Many high-ranking Romans, who wanted to be elected for various positions, would often cover all the costs to maintain public baths in a hope that their generosity would bring them many votes. Emperors would do the same.
Public baths could be found in most Roman towns, even in smallest ones. For example, in the city of Volubilis (modern Morocco), two grand public baths were built that could house all inhabitants of the city at once.
The Romans would spend a lot of effort and energy to decorate the interior of their baths. The baths that were built on emperors' money were luxurious. For example, the baths of Emperor Caracalla were 225 by 114 meters large - that was the size of the main building only. Taking into consideration all the walking paths, gardens and outbuildings, the whole bath complex covered the area of about 10 hectares (roughly equivalent to 15 full-size hockey fields), and those were not the largest Roman baths.
A visitor of a Roman bath would immediately notice a beautifully decorated ceiling, walls finished with rare rocks, marble columns and floors covered with mosaic patterns of colored tiles - tesserae.
The building of the bath was crowned with a huge dome, under which there was a room for hot baths.
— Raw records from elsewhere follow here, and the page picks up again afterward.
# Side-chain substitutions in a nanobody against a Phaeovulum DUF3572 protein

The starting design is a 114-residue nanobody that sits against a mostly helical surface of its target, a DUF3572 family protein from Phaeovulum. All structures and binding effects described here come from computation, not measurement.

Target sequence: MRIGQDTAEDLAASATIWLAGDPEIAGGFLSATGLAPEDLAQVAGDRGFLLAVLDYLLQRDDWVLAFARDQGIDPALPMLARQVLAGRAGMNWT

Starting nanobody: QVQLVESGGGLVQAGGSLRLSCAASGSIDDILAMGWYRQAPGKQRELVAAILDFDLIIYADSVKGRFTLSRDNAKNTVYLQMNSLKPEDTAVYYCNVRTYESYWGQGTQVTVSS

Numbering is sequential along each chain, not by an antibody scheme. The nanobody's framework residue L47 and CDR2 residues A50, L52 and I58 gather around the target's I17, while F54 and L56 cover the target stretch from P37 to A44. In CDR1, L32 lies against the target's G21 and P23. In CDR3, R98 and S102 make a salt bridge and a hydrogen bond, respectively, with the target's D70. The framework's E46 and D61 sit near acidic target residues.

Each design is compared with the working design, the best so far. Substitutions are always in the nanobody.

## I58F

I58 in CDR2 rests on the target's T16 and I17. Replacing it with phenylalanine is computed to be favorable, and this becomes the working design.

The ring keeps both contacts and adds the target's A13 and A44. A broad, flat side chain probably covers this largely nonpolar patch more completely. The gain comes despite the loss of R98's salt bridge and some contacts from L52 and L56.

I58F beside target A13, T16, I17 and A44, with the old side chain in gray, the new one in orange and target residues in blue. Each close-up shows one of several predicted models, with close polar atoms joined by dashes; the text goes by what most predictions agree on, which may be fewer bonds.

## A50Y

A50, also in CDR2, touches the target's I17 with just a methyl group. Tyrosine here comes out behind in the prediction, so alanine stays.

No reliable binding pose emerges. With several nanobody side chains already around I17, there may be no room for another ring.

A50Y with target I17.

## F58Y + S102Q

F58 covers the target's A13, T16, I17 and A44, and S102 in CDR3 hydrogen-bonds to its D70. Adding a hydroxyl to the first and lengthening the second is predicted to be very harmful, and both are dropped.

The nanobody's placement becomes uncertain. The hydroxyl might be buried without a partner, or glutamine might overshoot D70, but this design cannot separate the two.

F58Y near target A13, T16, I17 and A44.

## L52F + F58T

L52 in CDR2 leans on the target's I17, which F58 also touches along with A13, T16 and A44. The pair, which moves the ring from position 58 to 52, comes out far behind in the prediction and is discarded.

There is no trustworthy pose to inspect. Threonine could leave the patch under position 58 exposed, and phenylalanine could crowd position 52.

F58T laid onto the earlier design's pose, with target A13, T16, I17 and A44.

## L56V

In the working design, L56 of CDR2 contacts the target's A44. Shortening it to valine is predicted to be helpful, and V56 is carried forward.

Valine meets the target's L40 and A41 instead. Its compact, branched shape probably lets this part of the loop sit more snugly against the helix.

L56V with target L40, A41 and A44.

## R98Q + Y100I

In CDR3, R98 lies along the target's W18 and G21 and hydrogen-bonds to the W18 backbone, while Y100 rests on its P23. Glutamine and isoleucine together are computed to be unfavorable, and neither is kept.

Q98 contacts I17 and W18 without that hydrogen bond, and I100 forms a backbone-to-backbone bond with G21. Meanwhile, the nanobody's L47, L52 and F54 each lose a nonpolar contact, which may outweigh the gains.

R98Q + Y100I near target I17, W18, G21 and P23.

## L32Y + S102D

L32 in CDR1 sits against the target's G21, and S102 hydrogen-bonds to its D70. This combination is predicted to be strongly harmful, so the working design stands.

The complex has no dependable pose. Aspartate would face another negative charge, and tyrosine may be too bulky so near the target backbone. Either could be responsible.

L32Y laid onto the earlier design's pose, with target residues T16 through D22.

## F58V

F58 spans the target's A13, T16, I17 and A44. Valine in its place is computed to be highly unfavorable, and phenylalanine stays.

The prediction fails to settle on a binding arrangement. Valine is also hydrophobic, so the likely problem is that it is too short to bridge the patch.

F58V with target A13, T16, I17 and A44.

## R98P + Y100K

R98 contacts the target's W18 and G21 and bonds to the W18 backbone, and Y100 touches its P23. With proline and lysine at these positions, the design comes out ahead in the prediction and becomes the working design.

There were also rooms for cold and warm baths. In all of those rooms, there were pools filled with hot, warm or cold water. The baths of Emperor Diocletian took 13 hectares of land and could house 3,000 people.
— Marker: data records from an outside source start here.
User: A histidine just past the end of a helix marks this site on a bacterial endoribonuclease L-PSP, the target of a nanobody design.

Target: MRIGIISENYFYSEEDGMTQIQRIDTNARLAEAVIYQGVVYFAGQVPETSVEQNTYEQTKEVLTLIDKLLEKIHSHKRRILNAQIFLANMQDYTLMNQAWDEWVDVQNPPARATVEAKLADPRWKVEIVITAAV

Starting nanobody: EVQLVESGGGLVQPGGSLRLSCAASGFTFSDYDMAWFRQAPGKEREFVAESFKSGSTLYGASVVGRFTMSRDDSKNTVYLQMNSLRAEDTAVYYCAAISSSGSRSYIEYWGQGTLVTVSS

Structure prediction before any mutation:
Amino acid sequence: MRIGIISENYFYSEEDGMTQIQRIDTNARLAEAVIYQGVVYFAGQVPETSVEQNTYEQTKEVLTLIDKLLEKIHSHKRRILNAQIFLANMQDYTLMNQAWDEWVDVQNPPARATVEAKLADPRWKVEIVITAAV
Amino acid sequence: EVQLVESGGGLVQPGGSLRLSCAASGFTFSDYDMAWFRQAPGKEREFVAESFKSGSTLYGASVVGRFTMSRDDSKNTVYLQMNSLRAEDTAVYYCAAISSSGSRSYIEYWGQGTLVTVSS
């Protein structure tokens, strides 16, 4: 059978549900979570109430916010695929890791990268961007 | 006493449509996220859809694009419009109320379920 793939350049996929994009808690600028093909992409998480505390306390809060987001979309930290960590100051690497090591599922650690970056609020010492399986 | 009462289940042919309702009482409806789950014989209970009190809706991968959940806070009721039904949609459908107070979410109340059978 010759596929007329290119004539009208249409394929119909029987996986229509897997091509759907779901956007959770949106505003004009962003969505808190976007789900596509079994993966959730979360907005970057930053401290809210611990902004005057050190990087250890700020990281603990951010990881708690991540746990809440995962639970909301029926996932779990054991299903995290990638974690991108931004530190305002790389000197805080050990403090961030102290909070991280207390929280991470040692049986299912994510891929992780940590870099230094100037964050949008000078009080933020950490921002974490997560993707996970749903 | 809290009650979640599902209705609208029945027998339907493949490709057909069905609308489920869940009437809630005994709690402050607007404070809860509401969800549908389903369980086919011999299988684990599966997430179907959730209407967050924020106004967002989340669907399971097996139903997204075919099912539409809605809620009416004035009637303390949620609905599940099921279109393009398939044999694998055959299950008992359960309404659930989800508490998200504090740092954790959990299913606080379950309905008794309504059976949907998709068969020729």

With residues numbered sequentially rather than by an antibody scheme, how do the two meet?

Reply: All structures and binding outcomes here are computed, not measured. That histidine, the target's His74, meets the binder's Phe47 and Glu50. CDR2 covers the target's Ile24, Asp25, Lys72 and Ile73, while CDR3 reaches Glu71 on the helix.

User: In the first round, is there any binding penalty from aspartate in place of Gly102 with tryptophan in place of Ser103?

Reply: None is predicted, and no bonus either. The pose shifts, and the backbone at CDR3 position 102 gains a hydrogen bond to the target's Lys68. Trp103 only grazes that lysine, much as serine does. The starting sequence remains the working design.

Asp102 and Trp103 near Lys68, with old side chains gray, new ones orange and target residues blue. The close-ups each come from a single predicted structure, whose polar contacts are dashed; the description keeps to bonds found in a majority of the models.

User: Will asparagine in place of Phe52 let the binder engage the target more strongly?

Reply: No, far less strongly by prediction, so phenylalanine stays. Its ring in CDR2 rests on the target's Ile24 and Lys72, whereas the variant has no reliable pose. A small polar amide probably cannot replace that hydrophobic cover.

A visitor of the Roman bath could go on a real bath journey. At first, they could go to a dry heat bath (the Romans called it "the Spartan bath"). Today, we know this kind of bath as sauna.
After a sauna, one could dive into a pool of cold water. One could go outdoors to play games with friends.
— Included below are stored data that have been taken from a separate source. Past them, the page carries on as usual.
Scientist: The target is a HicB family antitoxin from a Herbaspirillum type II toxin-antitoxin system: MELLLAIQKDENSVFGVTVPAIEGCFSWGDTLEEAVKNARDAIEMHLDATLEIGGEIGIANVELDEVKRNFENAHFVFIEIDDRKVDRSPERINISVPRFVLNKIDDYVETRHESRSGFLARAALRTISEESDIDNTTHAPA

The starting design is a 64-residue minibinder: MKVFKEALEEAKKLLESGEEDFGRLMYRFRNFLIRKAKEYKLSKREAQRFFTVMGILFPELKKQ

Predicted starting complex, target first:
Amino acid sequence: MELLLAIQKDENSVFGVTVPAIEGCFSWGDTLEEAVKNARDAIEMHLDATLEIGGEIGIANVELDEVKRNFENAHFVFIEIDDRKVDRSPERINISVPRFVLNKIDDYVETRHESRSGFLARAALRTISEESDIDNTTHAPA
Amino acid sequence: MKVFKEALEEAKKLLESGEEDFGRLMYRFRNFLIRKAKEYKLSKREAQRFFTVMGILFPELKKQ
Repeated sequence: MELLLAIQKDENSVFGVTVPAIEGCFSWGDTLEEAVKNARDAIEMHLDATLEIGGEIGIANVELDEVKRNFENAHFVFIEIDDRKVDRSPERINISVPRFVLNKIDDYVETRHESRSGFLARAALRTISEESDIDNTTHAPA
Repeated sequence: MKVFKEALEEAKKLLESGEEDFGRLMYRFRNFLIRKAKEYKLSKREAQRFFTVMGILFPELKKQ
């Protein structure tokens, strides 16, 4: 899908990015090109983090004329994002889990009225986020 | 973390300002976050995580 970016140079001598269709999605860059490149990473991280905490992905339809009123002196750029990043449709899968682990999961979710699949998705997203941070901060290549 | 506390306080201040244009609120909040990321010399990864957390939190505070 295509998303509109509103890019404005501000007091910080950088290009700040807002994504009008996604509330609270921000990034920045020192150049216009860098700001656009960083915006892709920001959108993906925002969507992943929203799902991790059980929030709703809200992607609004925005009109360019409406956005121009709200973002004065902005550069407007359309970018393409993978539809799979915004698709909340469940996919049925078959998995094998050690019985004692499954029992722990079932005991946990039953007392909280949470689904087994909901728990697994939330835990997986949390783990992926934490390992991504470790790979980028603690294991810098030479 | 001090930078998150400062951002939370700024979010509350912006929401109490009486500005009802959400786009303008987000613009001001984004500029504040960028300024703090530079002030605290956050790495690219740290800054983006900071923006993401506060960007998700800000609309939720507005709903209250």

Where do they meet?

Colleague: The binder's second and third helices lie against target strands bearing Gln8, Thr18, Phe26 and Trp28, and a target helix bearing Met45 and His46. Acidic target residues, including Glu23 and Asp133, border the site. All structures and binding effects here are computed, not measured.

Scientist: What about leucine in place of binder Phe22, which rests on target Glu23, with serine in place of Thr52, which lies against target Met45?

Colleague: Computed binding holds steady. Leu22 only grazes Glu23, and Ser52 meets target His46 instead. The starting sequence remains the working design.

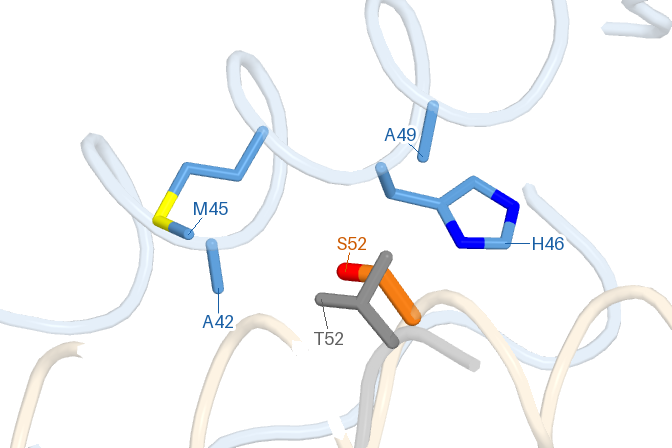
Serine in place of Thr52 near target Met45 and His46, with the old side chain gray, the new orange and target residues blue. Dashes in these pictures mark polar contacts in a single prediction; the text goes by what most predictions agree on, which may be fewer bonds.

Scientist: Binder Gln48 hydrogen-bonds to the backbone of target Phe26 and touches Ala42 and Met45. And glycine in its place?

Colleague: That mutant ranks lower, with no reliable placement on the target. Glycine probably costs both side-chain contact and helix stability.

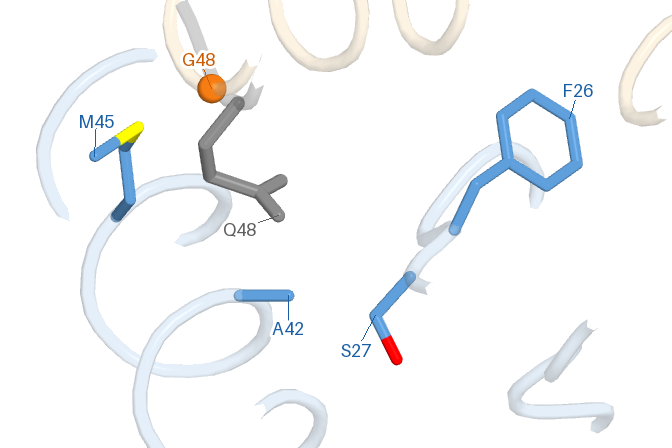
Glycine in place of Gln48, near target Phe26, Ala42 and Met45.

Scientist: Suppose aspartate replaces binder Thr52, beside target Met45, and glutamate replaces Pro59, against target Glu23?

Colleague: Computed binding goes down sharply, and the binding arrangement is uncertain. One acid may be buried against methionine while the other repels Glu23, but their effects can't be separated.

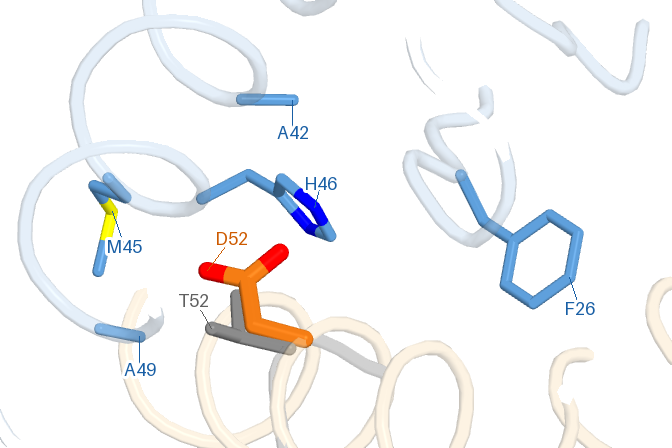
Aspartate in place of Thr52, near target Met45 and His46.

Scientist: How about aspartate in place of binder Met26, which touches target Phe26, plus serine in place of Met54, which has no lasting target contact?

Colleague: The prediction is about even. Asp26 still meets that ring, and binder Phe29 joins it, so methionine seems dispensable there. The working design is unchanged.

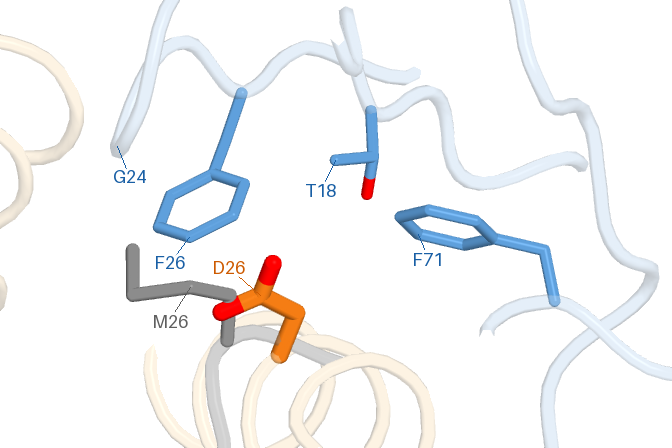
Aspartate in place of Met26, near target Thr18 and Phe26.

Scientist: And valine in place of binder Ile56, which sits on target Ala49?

When washing themselves, the Romans would first anoint their skin with oil before scrubbing it off with the help of a special scraper.
Roman baths could offer a variety of activities. There was a library, a laundry, reading rooms, gardens, tailor shops, barber and manicure shops, lounges, wine shops, inns and a gymnasium for sports exercises. Most Romans would go to baths every day, sometimes several times a day.